Additionally, several captives that were housed in extrajudicial detention in the Guantanamo Bay detainment camps in Cuba were held because Joint Task Force Guantanamo (JTF-GTMO) intelligence analysts asserted that they had some kind of connection to Al-Barakat. Among these captives were Mohammed Sulaymon Barre and Ilkham Turdbyavich Batayev.

==Removal from the terror lists==
Weaknesses in the case attempting to associate Al-Barakat with terrorist groups emerged early on, after thorough investigations were carried out in the firm's headquarters and branches. The National Commission on Terrorist Attacks Upon the United States, also known as the 9/11 Commission, which was set up on November 27, 2002, "to prepare a full and complete account of the circumstances surrounding the September 11 attacks", including preparedness for and the immediate response to the attacks, cited no direct evidence that Al-Barakat was involved in terrorist funding. Additionally, the FBI agent who had led the second U.S. delegation said diligent investigation in the UAE revealed no "smoking gun" evidence — either testimonial or documentary — showing that Al-Barakat was funding AIAI or al-Qaeda. In fact, the U.S. team could find no direct evidence at all of any real link between Al-Barakat and terrorism of any type. The two major claims, that Bin Ladin was an early investor in Al-Barakat and that the firm diverted a certain portion of its money through its system to AIAI or Al-Qaeda, could not be verified. Jumale and all the Al-Barakat witnesses denied any ties to al-Qaeda or AIAI, and none of the financial evidence the investigators examined directly contradicted these claims. Moreover, some of the claims made by the early intelligence, such as the assertion that Jumale and Bin Ladin were in Afghanistan together, proved to be wrong.
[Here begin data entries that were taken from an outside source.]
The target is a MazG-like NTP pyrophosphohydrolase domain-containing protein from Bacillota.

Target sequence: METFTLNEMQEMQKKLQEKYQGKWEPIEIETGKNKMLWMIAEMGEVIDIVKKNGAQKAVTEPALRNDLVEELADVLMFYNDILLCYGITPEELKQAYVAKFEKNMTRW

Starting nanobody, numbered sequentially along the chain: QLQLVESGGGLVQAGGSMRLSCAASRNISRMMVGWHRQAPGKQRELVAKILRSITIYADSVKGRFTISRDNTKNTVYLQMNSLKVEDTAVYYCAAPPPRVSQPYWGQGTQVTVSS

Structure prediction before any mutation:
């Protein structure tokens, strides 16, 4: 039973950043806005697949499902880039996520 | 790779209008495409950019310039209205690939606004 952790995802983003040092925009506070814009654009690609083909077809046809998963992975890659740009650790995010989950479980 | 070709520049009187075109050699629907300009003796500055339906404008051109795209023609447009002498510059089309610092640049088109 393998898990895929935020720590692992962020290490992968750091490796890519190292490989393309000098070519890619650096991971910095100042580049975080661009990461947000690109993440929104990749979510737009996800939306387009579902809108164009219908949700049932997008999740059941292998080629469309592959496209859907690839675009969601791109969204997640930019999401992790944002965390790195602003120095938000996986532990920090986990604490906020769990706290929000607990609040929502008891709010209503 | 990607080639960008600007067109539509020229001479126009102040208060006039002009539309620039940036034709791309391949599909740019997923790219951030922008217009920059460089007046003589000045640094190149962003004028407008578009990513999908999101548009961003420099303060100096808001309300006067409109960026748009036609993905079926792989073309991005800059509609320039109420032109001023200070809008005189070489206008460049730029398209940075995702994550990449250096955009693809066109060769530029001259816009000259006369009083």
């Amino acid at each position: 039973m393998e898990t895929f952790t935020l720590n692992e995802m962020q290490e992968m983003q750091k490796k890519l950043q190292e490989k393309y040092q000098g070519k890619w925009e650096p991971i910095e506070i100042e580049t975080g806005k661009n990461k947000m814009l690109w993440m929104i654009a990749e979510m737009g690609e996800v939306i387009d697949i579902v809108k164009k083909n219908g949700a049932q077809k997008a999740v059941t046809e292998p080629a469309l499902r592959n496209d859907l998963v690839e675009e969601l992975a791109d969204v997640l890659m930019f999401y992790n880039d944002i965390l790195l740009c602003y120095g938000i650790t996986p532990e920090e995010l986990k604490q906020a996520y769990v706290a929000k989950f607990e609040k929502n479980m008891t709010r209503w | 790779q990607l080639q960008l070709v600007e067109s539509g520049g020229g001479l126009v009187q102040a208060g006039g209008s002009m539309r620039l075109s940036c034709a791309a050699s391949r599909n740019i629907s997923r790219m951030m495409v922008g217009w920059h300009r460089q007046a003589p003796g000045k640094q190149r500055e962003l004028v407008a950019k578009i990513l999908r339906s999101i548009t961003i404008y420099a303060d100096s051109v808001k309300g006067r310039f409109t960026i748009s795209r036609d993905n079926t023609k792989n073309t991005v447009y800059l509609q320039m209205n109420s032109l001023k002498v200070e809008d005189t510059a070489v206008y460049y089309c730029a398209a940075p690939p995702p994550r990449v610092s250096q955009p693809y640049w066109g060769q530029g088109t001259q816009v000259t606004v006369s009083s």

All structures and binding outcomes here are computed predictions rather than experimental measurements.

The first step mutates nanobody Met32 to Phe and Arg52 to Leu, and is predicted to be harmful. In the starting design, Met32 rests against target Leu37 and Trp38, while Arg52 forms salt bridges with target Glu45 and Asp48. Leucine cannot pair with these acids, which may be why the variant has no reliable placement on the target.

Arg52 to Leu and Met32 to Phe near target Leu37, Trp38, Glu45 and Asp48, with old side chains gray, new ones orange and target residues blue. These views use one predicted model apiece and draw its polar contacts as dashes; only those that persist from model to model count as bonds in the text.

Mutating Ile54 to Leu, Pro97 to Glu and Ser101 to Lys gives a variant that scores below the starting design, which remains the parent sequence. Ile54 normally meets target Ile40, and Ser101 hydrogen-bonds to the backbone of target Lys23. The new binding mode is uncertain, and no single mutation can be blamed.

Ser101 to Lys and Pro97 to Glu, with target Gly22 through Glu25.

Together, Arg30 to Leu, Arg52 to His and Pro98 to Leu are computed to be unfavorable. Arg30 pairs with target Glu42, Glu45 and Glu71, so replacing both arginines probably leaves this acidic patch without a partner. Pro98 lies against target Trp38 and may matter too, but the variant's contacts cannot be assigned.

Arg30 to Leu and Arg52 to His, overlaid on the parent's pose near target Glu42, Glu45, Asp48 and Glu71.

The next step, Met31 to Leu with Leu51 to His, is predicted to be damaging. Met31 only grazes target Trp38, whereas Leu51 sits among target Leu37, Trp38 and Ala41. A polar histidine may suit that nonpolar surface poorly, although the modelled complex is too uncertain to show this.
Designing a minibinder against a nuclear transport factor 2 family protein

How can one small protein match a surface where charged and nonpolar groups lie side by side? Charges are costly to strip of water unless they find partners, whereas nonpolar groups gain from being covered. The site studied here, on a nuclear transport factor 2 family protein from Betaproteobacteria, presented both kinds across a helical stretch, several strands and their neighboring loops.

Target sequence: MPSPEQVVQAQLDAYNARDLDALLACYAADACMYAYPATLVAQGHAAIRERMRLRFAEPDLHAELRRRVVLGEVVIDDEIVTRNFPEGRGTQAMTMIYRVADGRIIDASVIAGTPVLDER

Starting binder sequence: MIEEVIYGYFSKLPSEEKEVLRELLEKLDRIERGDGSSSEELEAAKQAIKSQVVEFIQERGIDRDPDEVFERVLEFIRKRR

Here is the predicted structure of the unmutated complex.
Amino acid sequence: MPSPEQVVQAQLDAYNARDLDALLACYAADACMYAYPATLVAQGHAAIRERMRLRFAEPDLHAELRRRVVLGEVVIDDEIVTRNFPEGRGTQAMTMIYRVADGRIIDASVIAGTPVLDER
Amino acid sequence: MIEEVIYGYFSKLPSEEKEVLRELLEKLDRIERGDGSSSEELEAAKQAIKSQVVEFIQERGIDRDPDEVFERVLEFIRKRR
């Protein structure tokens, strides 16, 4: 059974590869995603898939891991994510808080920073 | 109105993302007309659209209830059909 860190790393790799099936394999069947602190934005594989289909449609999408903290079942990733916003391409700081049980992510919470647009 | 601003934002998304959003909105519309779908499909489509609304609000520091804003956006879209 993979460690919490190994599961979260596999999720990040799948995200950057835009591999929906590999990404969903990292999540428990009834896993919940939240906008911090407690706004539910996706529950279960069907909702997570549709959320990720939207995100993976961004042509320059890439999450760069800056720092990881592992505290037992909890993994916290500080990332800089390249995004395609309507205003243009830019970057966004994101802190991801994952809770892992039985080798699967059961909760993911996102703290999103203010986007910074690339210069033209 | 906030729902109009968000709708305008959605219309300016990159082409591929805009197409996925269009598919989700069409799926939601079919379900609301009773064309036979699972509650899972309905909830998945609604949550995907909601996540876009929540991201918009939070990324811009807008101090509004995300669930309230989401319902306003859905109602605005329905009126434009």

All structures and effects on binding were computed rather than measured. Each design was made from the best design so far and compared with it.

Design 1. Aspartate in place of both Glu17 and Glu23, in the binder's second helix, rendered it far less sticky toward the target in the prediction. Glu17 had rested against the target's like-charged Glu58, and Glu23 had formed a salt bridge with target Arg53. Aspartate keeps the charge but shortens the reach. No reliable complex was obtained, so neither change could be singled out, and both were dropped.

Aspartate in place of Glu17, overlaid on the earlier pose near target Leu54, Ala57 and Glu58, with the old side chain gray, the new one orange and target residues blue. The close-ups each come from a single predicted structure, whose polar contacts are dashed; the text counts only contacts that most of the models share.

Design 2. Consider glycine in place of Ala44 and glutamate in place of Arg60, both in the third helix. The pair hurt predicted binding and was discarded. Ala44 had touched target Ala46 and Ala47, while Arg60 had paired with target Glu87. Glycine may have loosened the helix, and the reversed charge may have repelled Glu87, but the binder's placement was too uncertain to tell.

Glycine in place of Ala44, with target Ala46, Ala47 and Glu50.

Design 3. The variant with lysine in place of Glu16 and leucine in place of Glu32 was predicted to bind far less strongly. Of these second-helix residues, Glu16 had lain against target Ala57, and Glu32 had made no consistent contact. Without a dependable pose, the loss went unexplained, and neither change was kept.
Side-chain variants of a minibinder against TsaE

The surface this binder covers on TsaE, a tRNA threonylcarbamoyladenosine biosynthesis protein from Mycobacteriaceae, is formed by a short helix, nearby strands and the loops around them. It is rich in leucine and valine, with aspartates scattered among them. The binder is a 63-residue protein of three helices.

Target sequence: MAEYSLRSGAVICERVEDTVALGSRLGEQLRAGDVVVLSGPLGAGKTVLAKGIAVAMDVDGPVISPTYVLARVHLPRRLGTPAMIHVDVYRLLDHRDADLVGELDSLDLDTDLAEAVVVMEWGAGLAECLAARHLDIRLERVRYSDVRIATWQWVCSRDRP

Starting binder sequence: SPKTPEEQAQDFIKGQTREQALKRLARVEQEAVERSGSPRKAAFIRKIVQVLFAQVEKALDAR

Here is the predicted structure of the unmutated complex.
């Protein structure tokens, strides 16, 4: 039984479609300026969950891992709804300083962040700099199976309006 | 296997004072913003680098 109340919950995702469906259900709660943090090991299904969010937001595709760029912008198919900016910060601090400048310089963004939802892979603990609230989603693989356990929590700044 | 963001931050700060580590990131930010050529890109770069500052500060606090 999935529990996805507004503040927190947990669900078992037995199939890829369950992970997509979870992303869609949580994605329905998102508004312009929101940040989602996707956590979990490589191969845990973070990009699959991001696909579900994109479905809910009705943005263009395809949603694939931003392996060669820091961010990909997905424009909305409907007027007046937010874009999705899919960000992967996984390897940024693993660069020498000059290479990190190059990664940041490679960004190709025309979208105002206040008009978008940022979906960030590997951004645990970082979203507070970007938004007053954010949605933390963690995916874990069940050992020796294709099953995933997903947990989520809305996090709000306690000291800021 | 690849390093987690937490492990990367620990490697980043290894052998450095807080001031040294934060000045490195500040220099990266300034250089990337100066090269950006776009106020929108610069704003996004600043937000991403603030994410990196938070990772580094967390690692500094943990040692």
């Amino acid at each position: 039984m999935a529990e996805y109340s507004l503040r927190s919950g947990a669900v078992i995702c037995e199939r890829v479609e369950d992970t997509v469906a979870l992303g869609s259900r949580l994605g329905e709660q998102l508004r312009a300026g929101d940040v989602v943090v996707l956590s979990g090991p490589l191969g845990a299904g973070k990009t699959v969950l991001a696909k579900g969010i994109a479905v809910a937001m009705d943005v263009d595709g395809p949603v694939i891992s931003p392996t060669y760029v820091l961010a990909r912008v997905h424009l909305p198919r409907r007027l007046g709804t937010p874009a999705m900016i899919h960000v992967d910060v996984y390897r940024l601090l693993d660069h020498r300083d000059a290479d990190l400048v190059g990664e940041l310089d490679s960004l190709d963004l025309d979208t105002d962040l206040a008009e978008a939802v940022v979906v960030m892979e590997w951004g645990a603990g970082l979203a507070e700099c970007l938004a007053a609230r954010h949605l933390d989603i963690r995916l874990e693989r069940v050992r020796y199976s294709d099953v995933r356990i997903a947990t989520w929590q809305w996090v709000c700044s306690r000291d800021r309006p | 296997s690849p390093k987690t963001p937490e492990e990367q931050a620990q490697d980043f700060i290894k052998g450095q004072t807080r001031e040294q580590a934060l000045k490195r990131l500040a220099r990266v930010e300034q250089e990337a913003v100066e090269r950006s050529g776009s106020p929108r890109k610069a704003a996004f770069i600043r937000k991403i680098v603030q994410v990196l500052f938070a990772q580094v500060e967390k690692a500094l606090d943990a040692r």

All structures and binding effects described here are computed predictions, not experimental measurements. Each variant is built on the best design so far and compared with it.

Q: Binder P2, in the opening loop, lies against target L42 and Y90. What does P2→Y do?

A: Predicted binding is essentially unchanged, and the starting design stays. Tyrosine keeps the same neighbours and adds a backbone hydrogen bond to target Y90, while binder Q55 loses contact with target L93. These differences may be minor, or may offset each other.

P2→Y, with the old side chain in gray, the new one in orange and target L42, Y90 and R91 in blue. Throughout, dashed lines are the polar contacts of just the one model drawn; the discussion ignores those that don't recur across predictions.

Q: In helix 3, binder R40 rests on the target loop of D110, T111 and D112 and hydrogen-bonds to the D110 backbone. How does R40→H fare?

In October 2009, Al-Barakat's Swedish branch was removed from the United Nations' list of terrorist organizations. The company had been on the list for the past eight years, and had had its bank account funds frozen. According to the Swedish Public Radio broadcaster SR, the UN did not explain why it had elected to remove Al-Barakat from its terror list. However, it has been suggested that the change in the European Union's position regarding the many organizations that were included on the UN terror list on weak grounds might have influenced the UN's position. Al-Barakat was subsequently able again to access its bank account funds.

On 17 Feb 2012, all of the Al-Barakat companies were finally removed entirely. The case against the firm was also closed, as it was delisted by the UN Security Council al-Qaida Sanctions Committee. The delisting included Al-Barakat group of companies owner and CEO Mr. Ahmed Nur Jim'ale, along with all of the 17 listed entities associated with Al-Barakat Group of Companies. Among the latter were Barakat Bank of Somalia, Al-Barakat Exchange and Barakat Telecommunications Company.

On 30 June 2016, the Office of Foreign Assets Control (OFAC) completely removed Mr. Ahmed Nur Jim'ale from its listing and this completes the cycle of delisting process of Al Barakaat Group owner from International Sanctioning bodies.

Further, on 12 February 2020, OFAC delisted All Barakaat related companies as well as the last listed executive from this group of companies Mr. KAHIE, Abdullahi Hussein.

==Relaunch==
In 2024, Barakaat restarted operations in Somalia focusing on Retail, Healthcare and Real Estate Sectors.